## TASK DIRECTIONS
Work through the entries below line by line and give the number of lines with the string "about", nothing else.

## EXERCISE MATERIAL
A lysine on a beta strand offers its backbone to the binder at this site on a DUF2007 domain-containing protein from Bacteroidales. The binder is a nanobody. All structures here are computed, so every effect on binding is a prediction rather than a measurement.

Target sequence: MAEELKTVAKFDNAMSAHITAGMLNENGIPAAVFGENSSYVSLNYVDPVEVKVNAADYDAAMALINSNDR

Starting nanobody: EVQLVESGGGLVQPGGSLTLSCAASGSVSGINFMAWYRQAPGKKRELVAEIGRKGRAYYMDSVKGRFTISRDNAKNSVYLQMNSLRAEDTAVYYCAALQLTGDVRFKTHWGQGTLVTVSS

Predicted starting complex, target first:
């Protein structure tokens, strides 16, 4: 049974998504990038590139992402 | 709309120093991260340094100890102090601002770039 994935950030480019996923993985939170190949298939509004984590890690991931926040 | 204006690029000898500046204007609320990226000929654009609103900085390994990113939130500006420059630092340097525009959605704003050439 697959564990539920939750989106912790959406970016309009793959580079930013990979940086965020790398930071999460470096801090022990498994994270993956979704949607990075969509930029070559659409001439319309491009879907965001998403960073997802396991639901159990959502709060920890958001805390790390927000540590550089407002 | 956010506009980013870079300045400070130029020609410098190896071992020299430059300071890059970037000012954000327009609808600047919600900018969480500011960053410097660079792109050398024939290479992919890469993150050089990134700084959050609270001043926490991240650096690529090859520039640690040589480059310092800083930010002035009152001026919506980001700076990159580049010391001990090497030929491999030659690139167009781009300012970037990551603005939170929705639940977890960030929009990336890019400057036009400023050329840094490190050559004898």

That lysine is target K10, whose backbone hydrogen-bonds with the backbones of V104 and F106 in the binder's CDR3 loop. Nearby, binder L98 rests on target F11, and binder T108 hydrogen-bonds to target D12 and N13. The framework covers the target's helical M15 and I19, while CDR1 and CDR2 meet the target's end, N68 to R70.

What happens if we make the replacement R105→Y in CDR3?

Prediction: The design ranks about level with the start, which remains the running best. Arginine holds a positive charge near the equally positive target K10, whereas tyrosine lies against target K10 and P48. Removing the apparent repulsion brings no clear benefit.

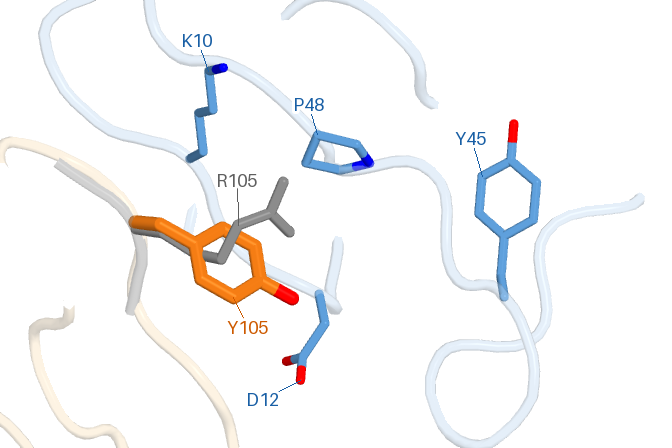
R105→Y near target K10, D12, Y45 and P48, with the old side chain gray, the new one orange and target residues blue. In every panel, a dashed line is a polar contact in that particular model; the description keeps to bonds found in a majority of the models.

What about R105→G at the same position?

## ANSWER BOX
2